In my book (which uses Cartesian coordinate system), it is written for any volume $V$:
$\displaystyle \iiint_{V} f(x,y,z)\ dxdydz + \iiint_{V} g(x,y,z)\ dxdydz=\iiint_{V} [f(x,y,z)+g(x,y,z)]\ dxdydz \tag1$

Considering Cartesian coordinate system,
it may be possible that whatever limits we put in the limits of integration, we cannot construct certain shapes $V^*$
For such shapes, how can the following manipulations make sense?:
$\displaystyle \iiint_{V^*} f(x,y,z)\ dxdydz + \iiint_{V^*} g(x,y,z)\ dxdydz=\iiint_{V^*} [f(x,y,z)+g(x,y,z)]\ dxdydz \tag2$
as all the terms are meaningless.
 A: As @saulspatz already pointed out in the comments: There is a difference between multiple integrals and iterated integrals. 
The term multiple integral refers to integration over multidimensional shapes.

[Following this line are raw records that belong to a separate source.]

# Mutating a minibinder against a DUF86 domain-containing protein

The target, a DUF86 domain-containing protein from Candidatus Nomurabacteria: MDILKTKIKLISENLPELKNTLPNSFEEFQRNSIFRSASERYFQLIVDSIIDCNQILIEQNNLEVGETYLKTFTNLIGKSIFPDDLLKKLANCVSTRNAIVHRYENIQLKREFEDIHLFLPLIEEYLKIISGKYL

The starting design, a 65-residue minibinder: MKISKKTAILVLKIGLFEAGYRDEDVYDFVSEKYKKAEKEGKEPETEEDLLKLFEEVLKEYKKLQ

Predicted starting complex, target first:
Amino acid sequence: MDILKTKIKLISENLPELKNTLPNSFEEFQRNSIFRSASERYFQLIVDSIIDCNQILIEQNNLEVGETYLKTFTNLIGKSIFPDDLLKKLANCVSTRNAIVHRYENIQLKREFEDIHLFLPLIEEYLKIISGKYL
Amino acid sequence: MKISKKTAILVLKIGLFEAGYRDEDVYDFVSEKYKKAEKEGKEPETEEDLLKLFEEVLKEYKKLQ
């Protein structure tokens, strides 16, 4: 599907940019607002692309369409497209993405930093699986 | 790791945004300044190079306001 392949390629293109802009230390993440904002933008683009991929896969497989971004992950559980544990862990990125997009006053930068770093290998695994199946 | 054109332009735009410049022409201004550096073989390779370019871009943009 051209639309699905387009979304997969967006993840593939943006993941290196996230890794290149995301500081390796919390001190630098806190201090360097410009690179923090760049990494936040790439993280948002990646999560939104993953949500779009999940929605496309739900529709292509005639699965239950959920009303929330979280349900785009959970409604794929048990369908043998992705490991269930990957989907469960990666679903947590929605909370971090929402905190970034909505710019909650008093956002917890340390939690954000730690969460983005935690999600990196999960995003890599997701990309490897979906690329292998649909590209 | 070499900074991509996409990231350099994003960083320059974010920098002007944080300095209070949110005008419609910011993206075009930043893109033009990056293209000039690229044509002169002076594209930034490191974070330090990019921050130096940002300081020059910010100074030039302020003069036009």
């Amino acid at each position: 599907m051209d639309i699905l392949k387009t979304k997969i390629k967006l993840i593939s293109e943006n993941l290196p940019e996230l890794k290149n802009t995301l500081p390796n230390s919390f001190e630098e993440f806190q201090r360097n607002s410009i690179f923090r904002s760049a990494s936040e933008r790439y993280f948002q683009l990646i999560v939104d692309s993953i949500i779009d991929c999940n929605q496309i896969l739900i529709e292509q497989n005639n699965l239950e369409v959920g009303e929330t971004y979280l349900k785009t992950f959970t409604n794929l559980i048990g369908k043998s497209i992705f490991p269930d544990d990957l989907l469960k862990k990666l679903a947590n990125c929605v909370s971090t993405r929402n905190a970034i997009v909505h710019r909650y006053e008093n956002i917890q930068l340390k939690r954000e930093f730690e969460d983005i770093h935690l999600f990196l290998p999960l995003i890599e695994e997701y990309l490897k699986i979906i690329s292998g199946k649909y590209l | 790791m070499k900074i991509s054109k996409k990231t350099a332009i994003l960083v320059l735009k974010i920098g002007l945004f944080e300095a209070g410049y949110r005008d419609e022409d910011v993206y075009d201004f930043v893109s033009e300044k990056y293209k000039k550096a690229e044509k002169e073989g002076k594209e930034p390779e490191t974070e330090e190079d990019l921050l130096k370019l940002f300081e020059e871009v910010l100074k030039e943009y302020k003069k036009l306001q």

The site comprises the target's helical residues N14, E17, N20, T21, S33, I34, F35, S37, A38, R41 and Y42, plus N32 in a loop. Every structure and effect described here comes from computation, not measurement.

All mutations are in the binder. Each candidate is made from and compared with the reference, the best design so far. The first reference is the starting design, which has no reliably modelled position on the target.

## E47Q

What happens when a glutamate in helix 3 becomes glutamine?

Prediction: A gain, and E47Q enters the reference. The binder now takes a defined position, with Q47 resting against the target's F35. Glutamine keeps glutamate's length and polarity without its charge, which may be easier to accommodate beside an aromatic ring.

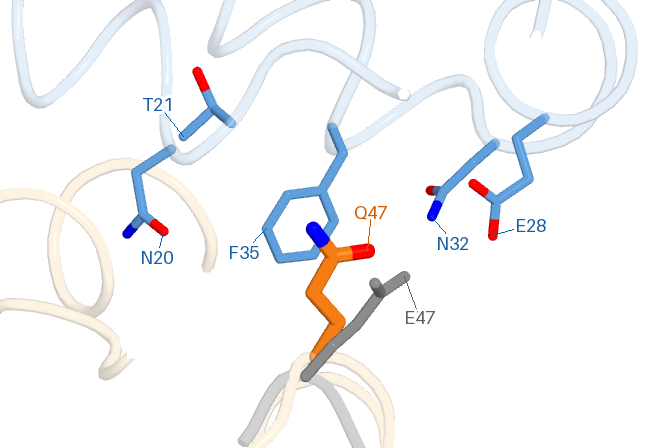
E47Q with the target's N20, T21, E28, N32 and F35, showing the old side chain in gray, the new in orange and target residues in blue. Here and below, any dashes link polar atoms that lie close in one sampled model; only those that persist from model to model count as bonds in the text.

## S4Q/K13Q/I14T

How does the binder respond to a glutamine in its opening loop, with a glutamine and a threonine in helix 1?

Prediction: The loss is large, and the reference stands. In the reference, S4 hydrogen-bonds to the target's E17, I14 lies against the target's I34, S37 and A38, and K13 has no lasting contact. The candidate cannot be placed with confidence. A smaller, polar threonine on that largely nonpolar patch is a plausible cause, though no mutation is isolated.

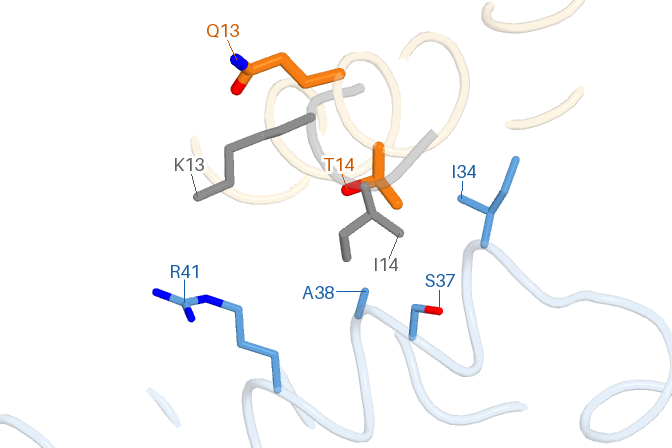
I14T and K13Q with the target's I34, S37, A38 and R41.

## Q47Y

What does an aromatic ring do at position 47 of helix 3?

Multiple integrals are defined by splitting the shape you want to integrate over into pieces and by building a Riemann sum out of these pieces. If the Riemann sum converges then the multiple integral exists. (In 3D you can think of splitting some volume into small cubes and adding them up, for more details you could start here https://en.wikipedia.org/wiki/Multiple_integral#Mathematical_definition).
The term iterated integral is used to refer to nested 1D integrals. An iterated integral is usually computed by solving each 1D integral on it's own, starting at the innermost integral. 
What connects these two terms? There are important results in calculus which tell you how you can calculate some multiple integrals by transforming them into iterated integrals (for example Fubini's theorem). 
Just because you cannot come up with a way to write a multiple integral as iterated integral does not mean that the multiple integral you wrote down is meaningless. Or in other words: The definition of multiple integrals does not use iterated integrals. They are two different concepts but it is often very handy to use iterated integrals to compute multiple integrals.